*** Begin section ***

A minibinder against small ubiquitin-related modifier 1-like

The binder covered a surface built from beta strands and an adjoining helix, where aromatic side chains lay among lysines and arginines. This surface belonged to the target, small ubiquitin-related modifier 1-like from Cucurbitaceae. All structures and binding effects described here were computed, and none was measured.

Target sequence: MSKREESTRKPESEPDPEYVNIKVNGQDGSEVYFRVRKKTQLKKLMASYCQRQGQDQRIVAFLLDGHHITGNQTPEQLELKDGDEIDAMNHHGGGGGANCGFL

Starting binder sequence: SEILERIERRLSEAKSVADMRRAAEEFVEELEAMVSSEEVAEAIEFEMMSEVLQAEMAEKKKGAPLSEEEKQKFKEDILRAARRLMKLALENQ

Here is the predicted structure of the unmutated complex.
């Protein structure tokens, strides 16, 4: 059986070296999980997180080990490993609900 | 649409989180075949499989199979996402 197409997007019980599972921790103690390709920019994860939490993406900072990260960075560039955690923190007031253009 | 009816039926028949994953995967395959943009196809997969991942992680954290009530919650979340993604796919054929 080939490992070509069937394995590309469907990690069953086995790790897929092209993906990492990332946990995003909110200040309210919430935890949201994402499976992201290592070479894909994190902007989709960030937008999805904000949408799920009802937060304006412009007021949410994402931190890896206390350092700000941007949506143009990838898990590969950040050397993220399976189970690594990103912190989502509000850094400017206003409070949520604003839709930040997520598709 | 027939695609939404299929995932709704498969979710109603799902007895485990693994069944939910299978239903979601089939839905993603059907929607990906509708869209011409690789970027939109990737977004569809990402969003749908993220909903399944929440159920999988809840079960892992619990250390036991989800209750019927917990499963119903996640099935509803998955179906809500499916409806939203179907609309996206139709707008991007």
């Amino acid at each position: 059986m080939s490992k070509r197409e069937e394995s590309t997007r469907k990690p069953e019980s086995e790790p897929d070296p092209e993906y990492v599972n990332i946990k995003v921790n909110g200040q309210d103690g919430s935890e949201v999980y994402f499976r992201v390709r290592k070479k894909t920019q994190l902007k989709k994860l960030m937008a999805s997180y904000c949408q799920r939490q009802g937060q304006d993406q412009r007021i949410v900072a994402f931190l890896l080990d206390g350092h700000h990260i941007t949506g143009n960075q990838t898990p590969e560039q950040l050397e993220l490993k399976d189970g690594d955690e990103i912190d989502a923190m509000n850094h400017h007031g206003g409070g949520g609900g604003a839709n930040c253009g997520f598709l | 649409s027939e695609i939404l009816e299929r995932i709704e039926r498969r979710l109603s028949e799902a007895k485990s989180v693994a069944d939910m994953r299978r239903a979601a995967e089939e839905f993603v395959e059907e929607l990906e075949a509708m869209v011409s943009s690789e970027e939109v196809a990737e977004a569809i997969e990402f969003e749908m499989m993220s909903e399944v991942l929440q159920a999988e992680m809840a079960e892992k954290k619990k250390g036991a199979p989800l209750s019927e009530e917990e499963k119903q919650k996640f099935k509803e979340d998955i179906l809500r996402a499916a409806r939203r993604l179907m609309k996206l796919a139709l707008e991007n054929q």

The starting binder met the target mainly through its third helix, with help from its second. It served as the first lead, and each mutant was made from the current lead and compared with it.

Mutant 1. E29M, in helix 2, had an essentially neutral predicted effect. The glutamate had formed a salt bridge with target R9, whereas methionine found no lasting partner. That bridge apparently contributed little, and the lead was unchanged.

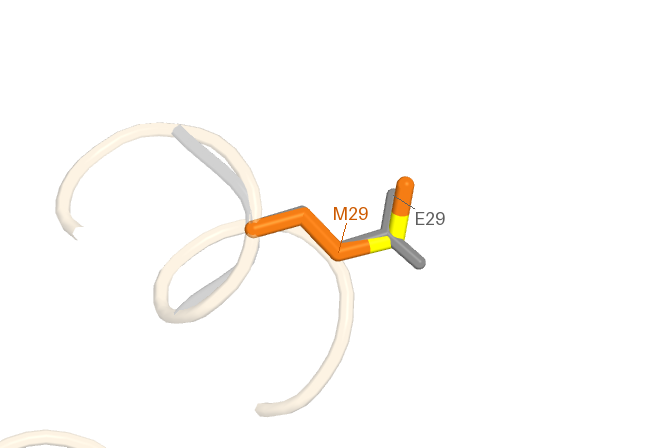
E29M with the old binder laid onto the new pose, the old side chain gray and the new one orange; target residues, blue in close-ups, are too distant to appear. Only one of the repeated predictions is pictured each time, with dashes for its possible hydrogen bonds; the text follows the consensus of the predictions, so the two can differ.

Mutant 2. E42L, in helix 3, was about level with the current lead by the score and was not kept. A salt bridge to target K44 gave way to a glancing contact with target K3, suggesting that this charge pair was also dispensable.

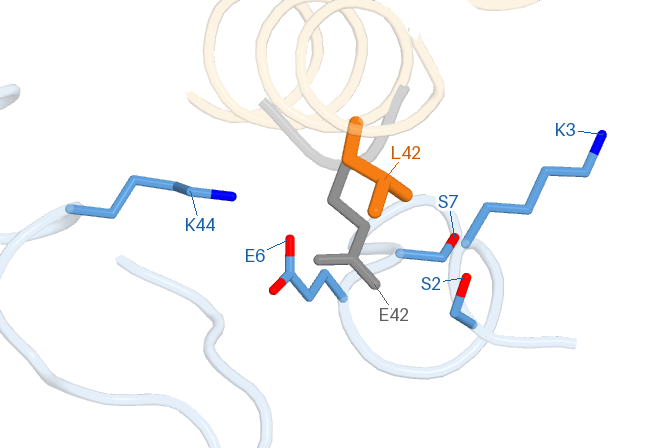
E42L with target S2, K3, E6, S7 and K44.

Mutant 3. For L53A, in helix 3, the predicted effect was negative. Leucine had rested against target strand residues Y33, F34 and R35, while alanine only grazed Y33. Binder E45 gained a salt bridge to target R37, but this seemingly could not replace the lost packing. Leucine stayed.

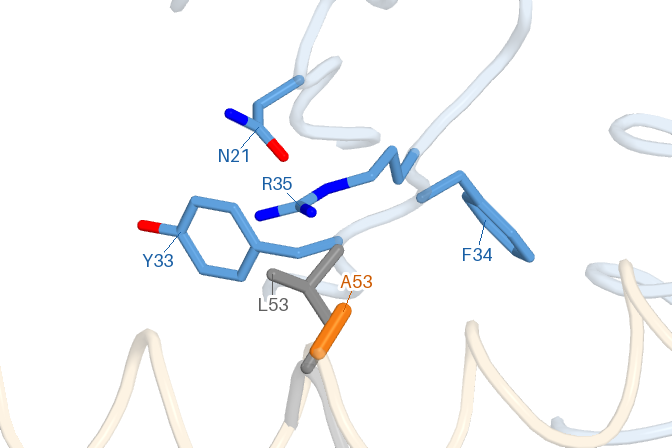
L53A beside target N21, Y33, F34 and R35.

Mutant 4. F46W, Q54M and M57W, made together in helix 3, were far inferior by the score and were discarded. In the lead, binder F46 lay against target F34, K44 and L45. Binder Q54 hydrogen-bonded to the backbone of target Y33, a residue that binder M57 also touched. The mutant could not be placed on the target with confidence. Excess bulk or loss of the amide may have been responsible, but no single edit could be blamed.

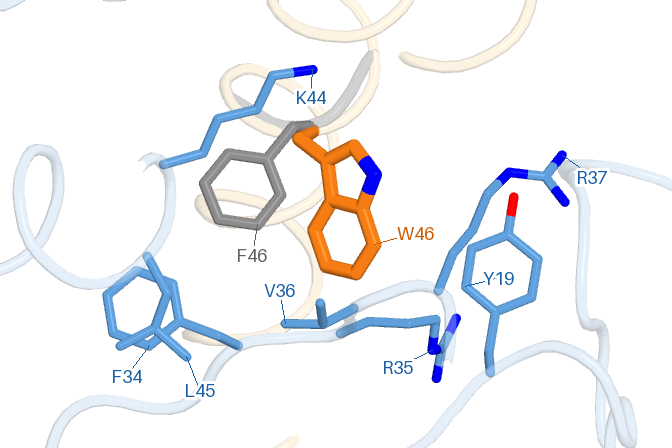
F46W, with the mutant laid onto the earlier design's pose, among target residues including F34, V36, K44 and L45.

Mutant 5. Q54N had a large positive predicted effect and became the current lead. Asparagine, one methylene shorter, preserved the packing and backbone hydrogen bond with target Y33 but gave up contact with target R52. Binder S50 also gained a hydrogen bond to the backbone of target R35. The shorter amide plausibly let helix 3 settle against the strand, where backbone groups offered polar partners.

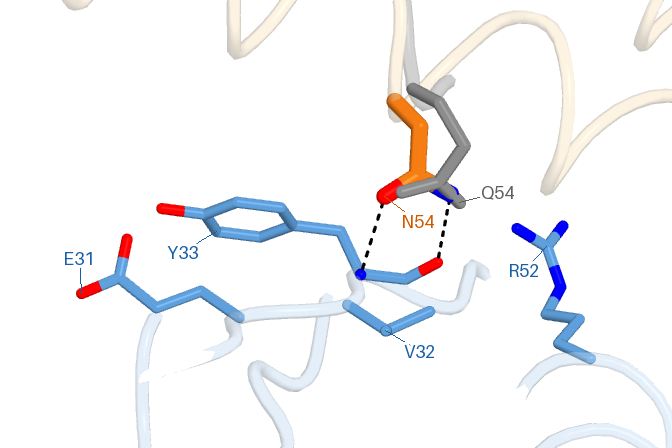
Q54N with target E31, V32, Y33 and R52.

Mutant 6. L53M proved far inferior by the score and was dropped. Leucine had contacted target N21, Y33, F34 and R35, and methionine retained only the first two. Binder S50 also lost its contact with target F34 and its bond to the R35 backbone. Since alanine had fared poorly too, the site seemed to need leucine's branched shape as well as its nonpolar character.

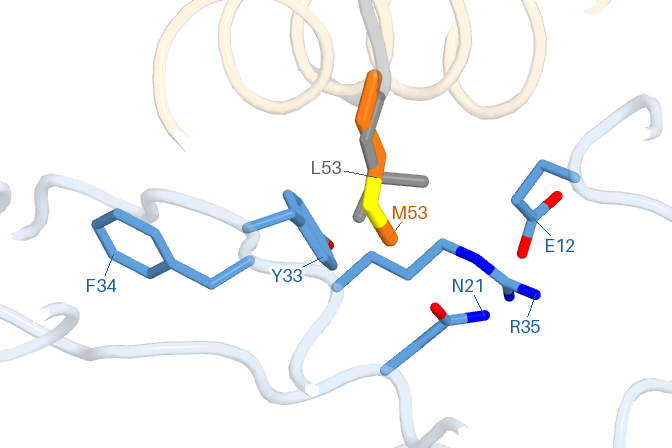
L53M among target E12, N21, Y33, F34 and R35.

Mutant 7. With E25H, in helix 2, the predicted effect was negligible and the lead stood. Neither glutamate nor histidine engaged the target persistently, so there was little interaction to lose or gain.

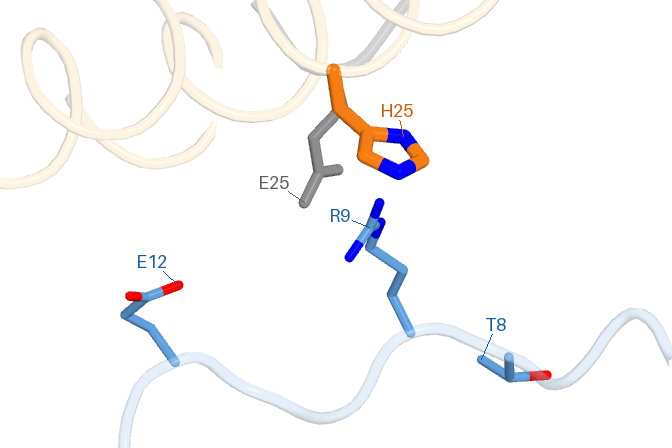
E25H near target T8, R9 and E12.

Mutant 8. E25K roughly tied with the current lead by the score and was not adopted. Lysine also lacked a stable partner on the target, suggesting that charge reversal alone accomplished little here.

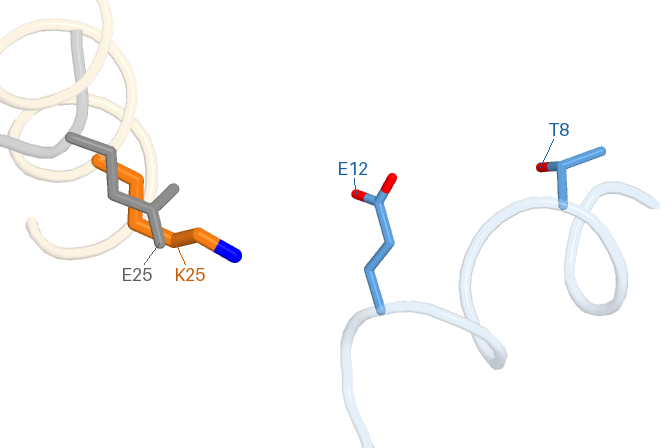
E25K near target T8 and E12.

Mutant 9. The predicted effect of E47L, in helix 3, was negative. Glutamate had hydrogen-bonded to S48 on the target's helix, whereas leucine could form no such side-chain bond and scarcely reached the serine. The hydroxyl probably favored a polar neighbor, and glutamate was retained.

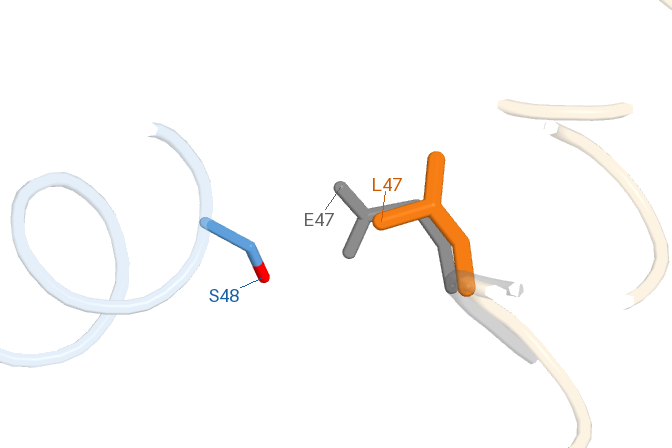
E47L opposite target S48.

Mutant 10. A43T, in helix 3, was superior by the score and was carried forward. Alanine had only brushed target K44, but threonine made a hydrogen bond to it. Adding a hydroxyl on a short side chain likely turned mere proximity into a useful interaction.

*** End section ***

From the listing above, restate verbatim the lines running from the one with "Mutant 8. E25K" through the one with "E47L opposite target S48.", inclusive, but not the pictures.

### Result of the exercise
Mutant 8. E25K roughly tied with the current lead by the score and was not adopted. Lysine also lacked a stable partner on the target, suggesting that charge reversal alone accomplished little here.

E25K near target T8 and E12.

Mutant 9. The predicted effect of E47L, in helix 3, was negative. Glutamate had hydrogen-bonded to S48 on the target's helix, whereas leucine could form no such side-chain bond and scarcely reached the serine. The hydroxyl probably favored a polar neighbor, and glutamate was retained.

E47L opposite target S48.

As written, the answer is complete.